[Extracted records]
-- Opening Marker --

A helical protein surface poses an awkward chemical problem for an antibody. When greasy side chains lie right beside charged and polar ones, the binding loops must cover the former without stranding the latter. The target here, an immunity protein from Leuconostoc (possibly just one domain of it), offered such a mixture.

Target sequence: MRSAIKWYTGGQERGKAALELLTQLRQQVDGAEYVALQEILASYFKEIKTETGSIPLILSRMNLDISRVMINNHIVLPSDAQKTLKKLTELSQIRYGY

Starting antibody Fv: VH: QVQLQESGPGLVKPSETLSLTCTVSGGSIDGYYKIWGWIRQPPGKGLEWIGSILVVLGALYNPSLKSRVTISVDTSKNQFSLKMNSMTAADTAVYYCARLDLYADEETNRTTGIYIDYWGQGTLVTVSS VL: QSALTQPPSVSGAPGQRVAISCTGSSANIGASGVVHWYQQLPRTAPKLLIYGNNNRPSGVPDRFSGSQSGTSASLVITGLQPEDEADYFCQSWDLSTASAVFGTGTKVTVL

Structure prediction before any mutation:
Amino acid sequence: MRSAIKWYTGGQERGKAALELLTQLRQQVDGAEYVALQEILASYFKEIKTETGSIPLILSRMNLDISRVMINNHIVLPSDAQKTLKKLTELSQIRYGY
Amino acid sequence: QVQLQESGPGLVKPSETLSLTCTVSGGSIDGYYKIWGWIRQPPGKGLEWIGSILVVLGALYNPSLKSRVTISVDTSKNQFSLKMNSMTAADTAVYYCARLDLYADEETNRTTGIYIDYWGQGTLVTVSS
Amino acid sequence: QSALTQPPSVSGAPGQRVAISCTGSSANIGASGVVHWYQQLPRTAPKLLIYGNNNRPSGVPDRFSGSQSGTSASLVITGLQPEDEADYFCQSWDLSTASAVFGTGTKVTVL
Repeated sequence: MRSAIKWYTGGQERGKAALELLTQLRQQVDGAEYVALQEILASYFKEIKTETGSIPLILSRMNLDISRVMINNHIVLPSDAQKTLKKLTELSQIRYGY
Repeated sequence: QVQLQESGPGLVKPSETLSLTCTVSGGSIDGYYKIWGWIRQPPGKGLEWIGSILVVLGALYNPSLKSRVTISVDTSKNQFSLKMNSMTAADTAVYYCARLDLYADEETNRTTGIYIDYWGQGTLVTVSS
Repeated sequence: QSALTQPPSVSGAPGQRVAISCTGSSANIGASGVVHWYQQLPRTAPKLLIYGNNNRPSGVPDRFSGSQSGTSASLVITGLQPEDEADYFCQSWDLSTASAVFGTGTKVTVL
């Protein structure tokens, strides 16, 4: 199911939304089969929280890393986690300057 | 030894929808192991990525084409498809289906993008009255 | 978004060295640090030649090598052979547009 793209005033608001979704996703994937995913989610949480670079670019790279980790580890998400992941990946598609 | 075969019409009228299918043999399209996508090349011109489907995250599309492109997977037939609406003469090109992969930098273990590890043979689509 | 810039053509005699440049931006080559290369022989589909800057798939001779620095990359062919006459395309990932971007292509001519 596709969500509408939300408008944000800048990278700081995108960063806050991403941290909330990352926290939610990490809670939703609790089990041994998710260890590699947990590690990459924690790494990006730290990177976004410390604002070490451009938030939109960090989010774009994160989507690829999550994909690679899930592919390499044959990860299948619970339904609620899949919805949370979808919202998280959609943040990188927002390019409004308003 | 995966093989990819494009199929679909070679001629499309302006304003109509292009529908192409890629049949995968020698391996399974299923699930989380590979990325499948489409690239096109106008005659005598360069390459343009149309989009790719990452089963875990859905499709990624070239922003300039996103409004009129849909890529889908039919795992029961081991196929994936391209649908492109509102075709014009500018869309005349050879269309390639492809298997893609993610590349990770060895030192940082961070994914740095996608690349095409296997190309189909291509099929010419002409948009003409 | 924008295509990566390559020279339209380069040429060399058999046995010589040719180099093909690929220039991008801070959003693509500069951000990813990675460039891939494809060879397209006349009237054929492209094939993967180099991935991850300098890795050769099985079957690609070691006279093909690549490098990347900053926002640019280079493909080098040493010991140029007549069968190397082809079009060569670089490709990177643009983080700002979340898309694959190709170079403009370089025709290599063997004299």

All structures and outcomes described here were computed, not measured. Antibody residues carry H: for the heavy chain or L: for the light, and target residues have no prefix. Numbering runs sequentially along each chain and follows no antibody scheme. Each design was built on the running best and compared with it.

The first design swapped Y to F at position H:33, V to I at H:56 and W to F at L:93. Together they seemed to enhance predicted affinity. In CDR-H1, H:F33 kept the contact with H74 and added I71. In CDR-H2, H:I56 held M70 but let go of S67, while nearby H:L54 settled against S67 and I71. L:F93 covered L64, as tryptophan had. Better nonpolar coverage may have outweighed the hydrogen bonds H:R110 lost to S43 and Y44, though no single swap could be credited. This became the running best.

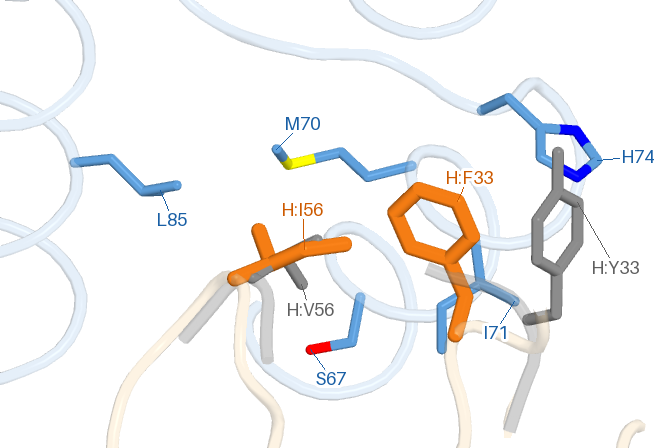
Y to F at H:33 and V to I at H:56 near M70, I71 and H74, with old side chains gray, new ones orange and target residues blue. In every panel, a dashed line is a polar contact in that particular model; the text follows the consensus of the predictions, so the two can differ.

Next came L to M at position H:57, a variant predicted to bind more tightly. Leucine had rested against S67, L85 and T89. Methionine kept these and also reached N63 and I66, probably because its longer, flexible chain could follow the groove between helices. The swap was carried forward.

-- Closing Marker --

[Work task] Start from the line that holds "Y to F at H:33" and print each line to the end of the records exactly, leaving out everything before it.

[Output below]
Y to F at H:33 and V to I at H:56 near M70, I71 and H74, with old side chains gray, new ones orange and target residues blue. In every panel, a dashed line is a polar contact in that particular model; the text follows the consensus of the predictions, so the two can differ.

Next came L to M at position H:57, a variant predicted to bind more tightly. Leucine had rested against S67, L85 and T89. Methionine kept these and also reached N63 and I66, probably because its longer, flexible chain could follow the groove between helices. The swap was carried forward.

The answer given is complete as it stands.